Recently, the runtime analysis of multi-valued estimation-of-distribution algorithms in the framework of Ben Jedidia et al. (TCS 2024) has made significant advancements. However, almost all existing analyses are limited to multi-valued objective functions that in each dimension only distinguish between two types, also called categories, of values and hence can be treated with similar methods as pseudo-Boolean problems. Only recently, Adak and Witt (GECCO 2025) have presented a first runtime analysis of a multi-valued compact genetic algorithm (cGA) on the multi-valued OneMax function G-OneMax$\colon \{0,\dots,r-1\}^n \to \mathbf{N}$ defined by G-OneMax$(x_1,\dots,x_n)=\sum_{i=1}^n {x}_i$ and truly depending on all $r$ categories.
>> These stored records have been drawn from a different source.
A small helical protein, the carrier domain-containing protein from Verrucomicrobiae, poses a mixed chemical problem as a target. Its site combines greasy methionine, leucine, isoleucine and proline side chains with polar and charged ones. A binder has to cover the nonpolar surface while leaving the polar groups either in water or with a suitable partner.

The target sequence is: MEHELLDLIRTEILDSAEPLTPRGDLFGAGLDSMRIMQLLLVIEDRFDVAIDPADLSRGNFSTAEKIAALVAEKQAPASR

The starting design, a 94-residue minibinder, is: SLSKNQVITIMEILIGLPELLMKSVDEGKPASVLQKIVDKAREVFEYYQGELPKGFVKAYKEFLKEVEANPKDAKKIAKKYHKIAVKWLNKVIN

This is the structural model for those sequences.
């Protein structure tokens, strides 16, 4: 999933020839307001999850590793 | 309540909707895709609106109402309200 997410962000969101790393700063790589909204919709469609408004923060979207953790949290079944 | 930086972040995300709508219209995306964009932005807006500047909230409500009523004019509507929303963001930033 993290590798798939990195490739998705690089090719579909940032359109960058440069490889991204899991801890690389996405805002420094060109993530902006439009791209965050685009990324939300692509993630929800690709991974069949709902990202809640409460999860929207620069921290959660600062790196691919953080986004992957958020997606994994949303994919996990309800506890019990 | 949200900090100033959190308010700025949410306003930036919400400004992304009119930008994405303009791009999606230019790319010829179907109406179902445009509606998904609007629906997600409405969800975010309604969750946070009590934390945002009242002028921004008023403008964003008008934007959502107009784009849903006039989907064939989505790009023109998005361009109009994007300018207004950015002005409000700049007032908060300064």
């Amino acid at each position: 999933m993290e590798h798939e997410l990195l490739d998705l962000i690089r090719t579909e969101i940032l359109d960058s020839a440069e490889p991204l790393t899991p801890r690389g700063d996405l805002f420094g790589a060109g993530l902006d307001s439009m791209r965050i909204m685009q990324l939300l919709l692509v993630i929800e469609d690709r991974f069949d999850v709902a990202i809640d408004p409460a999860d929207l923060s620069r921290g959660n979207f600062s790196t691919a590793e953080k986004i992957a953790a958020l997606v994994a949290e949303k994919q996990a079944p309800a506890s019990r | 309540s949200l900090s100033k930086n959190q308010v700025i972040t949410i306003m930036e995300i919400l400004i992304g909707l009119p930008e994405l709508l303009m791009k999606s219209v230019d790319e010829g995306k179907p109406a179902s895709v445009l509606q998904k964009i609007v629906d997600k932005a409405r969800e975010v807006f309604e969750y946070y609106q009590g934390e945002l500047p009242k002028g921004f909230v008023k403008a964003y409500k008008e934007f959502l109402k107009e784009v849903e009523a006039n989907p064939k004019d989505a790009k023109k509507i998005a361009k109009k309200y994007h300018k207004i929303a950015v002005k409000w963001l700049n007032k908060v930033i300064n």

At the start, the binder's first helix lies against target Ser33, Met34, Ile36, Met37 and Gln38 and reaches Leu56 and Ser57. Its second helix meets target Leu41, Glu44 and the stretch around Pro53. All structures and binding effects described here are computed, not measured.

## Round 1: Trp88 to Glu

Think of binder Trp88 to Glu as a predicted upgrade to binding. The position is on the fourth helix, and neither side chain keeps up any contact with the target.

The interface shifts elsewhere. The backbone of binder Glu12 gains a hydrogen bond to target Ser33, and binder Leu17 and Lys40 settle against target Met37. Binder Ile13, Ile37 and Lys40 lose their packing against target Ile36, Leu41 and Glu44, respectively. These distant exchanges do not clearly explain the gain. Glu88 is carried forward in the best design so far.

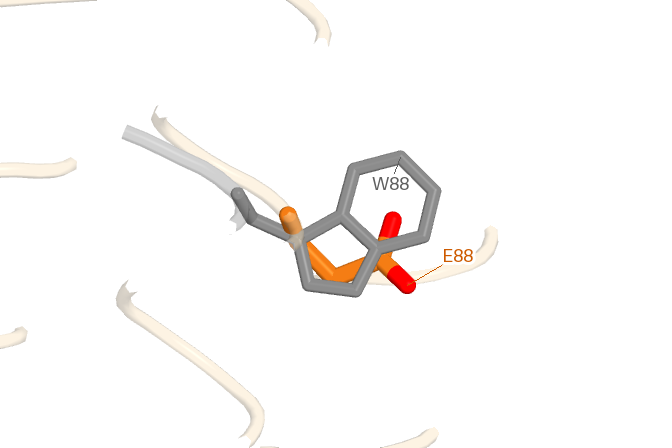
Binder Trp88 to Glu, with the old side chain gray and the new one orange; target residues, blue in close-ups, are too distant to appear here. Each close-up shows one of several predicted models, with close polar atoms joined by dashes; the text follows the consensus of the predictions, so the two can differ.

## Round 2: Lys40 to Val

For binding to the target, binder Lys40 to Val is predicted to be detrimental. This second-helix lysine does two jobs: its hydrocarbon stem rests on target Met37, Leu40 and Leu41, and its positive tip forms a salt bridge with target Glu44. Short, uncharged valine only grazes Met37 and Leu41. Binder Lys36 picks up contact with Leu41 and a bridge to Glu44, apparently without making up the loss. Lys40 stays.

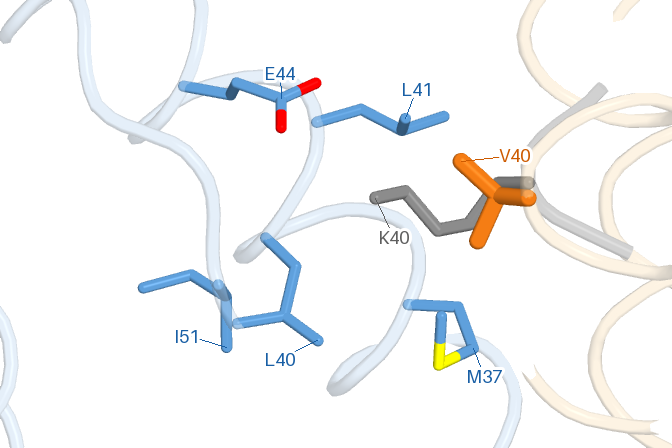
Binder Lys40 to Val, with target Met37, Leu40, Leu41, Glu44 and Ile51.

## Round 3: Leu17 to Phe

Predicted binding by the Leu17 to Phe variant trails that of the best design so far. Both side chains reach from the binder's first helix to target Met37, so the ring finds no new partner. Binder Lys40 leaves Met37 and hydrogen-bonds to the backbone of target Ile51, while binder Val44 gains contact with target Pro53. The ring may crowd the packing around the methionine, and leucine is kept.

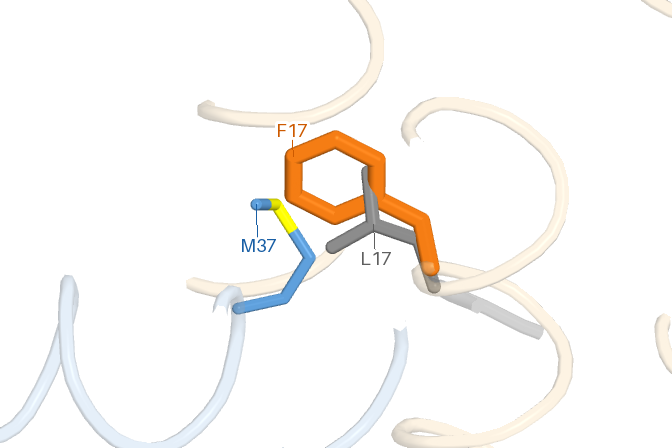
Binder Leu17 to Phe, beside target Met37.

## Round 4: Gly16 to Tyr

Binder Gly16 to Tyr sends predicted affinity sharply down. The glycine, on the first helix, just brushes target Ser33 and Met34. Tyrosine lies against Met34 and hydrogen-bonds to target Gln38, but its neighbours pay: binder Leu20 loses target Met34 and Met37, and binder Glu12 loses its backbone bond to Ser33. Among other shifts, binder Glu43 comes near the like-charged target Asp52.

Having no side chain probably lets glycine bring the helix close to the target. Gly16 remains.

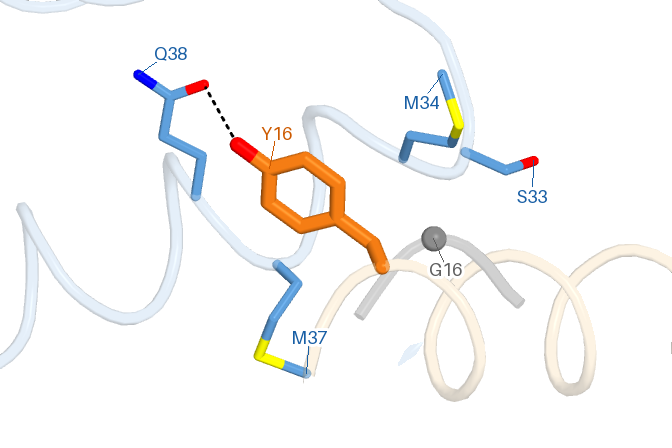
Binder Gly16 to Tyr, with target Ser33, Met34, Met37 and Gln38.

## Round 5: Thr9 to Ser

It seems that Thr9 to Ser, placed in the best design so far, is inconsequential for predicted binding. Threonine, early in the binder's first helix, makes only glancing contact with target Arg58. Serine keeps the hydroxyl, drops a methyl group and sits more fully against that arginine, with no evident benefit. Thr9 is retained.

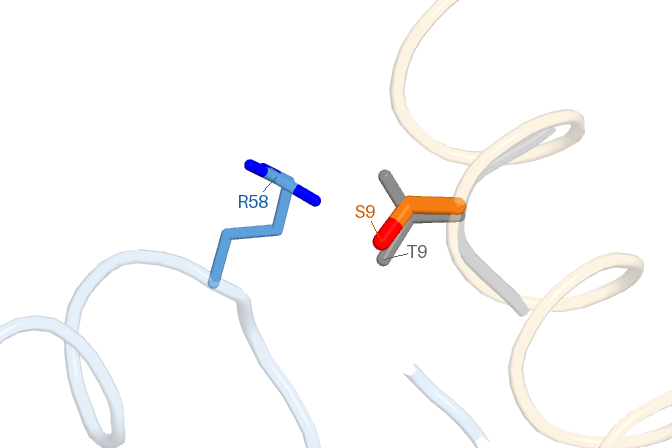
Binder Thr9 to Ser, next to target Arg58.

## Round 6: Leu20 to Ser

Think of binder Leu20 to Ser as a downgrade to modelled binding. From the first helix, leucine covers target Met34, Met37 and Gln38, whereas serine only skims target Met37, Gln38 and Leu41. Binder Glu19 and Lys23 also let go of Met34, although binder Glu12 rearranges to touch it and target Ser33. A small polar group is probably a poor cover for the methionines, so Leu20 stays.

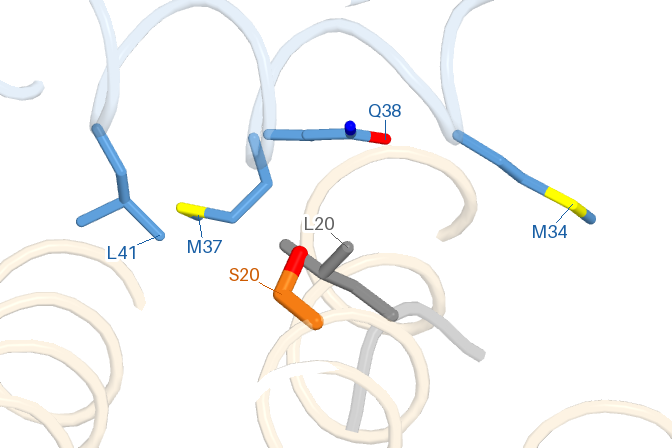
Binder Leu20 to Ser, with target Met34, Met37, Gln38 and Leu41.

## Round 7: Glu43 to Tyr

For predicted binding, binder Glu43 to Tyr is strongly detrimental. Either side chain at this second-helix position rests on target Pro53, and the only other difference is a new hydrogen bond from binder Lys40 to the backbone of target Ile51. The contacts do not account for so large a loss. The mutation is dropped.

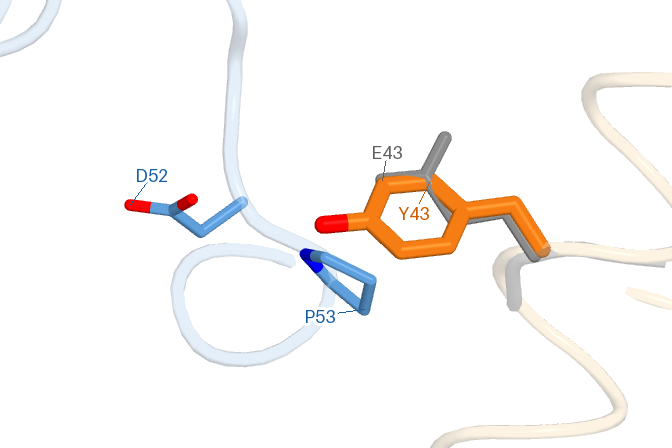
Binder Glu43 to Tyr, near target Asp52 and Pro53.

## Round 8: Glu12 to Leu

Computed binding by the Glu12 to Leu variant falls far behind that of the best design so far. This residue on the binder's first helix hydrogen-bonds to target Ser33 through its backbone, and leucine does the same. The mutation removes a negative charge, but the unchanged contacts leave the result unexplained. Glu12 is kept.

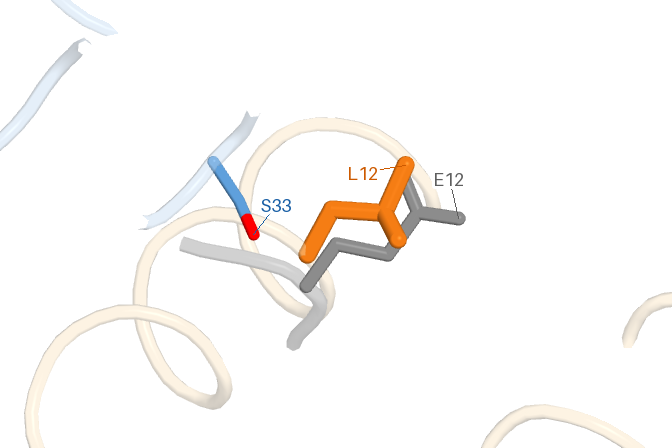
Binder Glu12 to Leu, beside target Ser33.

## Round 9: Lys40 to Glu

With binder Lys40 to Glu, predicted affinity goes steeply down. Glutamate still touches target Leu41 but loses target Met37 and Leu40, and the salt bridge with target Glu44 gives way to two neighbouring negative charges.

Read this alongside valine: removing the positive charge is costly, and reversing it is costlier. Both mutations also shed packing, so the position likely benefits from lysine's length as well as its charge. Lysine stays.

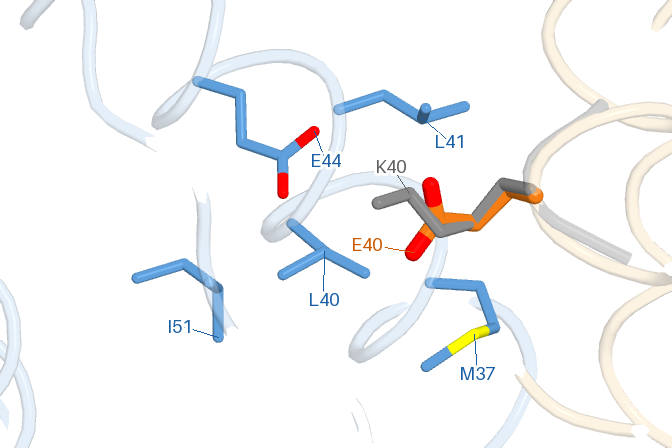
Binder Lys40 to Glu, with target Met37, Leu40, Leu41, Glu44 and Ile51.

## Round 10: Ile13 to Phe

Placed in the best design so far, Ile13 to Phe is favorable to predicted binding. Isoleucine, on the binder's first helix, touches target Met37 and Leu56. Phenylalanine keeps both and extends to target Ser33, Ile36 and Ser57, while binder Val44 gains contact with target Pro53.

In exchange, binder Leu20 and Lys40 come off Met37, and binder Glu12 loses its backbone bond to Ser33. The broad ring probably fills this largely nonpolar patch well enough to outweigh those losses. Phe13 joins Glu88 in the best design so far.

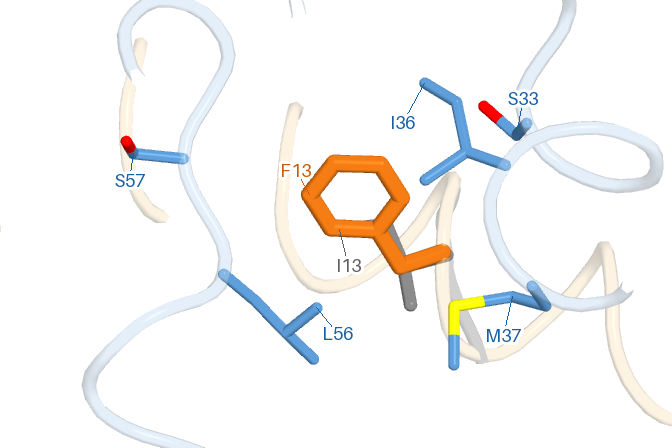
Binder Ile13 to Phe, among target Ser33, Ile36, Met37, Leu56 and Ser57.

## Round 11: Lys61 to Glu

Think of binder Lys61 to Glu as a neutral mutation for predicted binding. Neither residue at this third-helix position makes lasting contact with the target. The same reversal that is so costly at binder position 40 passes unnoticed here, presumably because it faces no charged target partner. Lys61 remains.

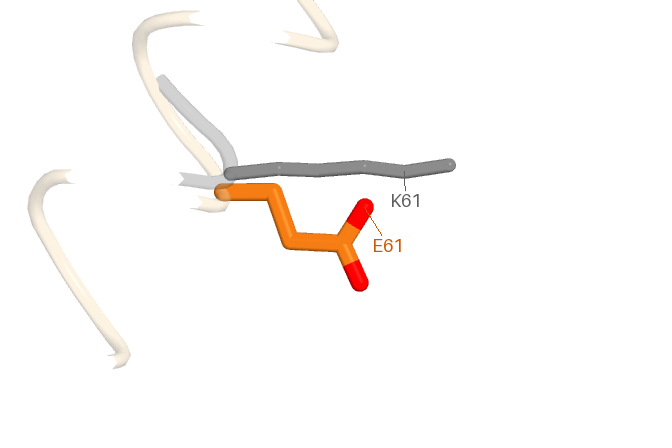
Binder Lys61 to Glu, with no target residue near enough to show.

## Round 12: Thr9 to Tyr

We improve their runtime result from $\textrm{O}\bigl(n r^3 \log^2( n)\log (r)\bigr)$ to $\textrm{O}\bigl(n r \log^3(n)\log^3(r)\bigr)$, both for an optimal choice of the update strength $K$. Our result matches, up to polylogarithmic factors, the existing bound for the simpler $r$-valued OneMax function depending essentially only on two values and analyzed in several previous works. To show the new bound, we use improved drift theorems for processes with high self-loop probabilities and specifically derived concentration inequalities to analyze how probability mass in the multi-valued cGA moves into successively smaller and smaller intervals of the $r$-valued frequency matrix.

翻译：近期，Ben Jedidia等人（TCS 2024）框架下多值分布估计算法的运行时间分析取得了重要进展。然而，现有分析几乎都局限于每个维度仅区分两类（即类别）值的多值目标函数，因此可借助类似伪布尔问题的方法处理。直到最近，Adak与Witt（GECCO 2025）才首次对多值紧凑遗传算法（cGA）在G-OneMax$\colon \{0,\dots,r-1\}^n \to \mathbf{N}$（定义为G-OneMax$(x_1,\dots,x_n)=\sum_{i=1}^n {x}_i$）这一真正依赖全部$r$个类别的多值OneMax函数上进行了运行时间分析。我们将其运行时间结果从$\textrm{O}\bigl(n r^3 \log^2( n)\log (r)\bigr)$改进至$\textrm{O}\bigl(n r \log^3(n)\log^3(r)\bigr)$，两者均基于更新强度$K$的最优选择。该结果在多项式对数因子范围内，匹配了多个前期工作中针对仅依赖两个值的简化$r$值OneMax函数所建立的界限。为证明这一新界，我们运用了针对高自环概率过程的改进漂移定理以及专门推导的浓度不等式，分析多值cGA中概率质量如何逐步向$r$值频率矩阵中逐渐缩小的区间迁移。